● **Available data**
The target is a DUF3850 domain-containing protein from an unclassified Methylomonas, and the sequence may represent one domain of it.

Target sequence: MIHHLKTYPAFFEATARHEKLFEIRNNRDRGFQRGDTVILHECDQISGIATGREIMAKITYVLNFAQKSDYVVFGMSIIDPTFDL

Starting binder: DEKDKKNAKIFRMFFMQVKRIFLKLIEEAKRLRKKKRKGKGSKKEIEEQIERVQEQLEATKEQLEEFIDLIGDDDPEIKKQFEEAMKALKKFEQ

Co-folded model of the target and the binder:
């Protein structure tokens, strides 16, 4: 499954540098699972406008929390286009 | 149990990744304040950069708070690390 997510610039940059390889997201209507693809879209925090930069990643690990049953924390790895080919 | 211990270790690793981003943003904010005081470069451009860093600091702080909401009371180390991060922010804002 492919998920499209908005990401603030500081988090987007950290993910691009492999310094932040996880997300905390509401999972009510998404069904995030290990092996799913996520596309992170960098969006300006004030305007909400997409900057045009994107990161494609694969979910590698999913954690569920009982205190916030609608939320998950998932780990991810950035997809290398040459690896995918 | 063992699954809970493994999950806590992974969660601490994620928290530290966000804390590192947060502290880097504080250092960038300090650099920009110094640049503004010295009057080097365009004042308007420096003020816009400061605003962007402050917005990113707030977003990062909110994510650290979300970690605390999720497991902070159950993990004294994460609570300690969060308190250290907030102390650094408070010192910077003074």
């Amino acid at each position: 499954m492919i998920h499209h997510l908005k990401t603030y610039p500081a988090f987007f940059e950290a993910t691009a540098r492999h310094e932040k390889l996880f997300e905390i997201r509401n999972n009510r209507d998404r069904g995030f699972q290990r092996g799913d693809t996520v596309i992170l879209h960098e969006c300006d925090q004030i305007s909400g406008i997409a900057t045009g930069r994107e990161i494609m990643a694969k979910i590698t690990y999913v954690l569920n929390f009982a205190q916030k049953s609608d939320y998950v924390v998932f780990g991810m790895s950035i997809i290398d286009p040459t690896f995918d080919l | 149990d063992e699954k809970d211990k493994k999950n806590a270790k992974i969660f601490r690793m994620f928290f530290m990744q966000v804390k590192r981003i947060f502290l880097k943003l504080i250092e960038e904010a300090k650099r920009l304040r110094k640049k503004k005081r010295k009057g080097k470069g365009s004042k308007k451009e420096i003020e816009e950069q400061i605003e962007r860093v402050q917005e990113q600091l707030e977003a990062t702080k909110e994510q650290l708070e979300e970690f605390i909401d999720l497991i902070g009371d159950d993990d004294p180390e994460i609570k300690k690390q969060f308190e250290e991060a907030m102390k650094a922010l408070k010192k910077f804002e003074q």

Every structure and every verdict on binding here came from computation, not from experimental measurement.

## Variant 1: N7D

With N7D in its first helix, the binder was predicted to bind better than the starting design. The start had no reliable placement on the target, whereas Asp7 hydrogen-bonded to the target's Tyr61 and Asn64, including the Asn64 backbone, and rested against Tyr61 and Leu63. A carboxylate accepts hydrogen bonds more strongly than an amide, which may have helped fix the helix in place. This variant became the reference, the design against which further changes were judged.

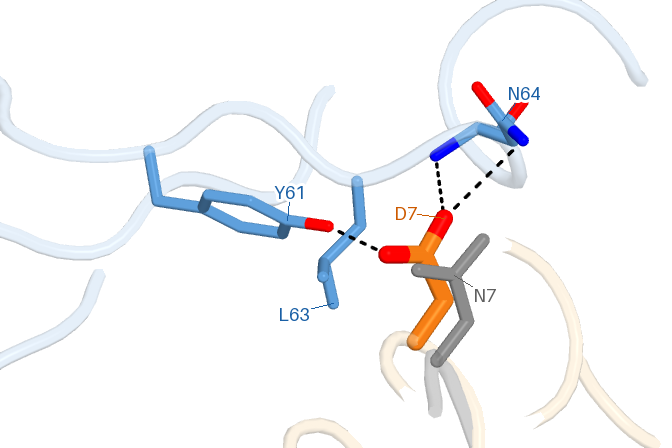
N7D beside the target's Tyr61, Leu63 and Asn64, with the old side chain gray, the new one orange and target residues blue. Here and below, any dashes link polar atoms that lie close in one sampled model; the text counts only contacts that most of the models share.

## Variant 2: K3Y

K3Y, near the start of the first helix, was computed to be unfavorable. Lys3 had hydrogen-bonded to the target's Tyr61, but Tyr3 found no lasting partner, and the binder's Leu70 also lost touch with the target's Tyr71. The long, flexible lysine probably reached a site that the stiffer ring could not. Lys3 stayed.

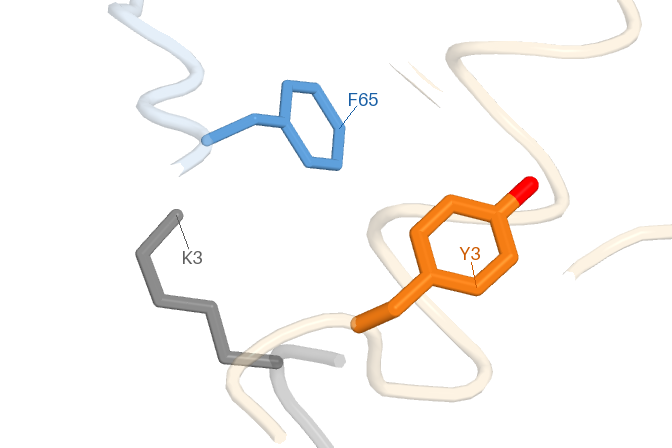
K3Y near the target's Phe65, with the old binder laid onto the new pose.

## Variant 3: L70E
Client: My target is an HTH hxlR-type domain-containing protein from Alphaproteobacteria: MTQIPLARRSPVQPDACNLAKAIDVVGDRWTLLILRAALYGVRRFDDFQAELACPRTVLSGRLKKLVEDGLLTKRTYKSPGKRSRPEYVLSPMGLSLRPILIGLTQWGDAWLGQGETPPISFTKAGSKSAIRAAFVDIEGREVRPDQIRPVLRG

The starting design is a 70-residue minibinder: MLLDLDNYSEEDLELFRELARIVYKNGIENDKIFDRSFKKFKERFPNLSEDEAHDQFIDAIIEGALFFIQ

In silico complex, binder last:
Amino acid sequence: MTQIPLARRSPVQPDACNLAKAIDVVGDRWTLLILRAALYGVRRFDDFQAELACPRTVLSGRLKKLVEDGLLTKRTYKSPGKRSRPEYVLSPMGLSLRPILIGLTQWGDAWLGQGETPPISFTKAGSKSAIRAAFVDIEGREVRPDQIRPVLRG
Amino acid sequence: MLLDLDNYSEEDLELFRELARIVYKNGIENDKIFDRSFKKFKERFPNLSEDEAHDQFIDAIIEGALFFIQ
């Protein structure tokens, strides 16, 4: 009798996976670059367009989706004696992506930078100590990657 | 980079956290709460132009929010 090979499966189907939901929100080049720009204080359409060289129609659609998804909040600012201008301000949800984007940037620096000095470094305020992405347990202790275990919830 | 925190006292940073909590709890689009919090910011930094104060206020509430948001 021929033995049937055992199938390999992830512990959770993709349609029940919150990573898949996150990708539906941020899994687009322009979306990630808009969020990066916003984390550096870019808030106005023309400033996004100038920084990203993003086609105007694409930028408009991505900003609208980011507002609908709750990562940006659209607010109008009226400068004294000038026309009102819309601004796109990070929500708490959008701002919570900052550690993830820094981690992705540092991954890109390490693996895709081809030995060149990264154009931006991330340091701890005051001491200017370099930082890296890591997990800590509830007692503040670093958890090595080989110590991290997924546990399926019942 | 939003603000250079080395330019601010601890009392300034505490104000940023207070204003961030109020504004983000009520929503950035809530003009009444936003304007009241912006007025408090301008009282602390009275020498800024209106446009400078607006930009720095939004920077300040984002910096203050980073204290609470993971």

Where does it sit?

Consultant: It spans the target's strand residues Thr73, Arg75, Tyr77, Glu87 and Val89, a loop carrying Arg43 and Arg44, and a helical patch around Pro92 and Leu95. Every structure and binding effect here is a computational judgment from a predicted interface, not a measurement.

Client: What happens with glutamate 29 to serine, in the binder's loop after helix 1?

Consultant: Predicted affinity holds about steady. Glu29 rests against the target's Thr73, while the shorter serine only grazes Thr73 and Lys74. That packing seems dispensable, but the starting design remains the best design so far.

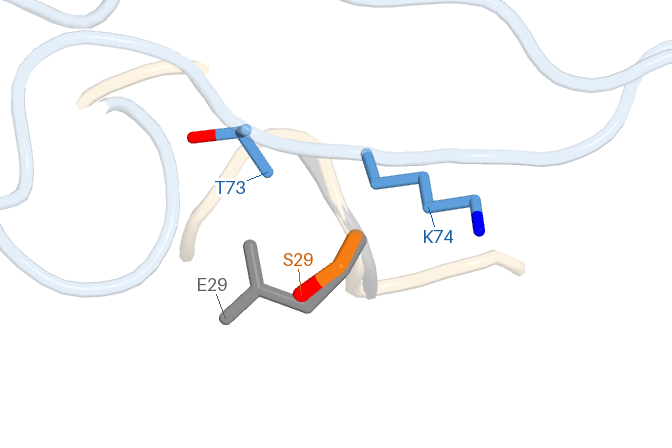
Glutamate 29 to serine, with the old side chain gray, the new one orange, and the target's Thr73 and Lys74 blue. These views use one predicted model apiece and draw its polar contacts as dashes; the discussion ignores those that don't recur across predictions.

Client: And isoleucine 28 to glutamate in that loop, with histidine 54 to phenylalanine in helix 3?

● **Activity**
Return exactly the opening lines of the listing above, ending with the line that has "Co-folded model of".

● **Solved exercise**
The target is a DUF3850 domain-containing protein from an unclassified Methylomonas, and the sequence may represent one domain of it.

Target sequence: MIHHLKTYPAFFEATARHEKLFEIRNNRDRGFQRGDTVILHECDQISGIATGREIMAKITYVLNFAQKSDYVVFGMSIIDPTFDL

Starting binder: DEKDKKNAKIFRMFFMQVKRIFLKLIEEAKRLRKKKRKGKGSKKEIEEQIERVQEQLEATKEQLEEFIDLIGDDDPEIKKQFEEAMKALKKFEQ

Co-folded model of the target and the binder:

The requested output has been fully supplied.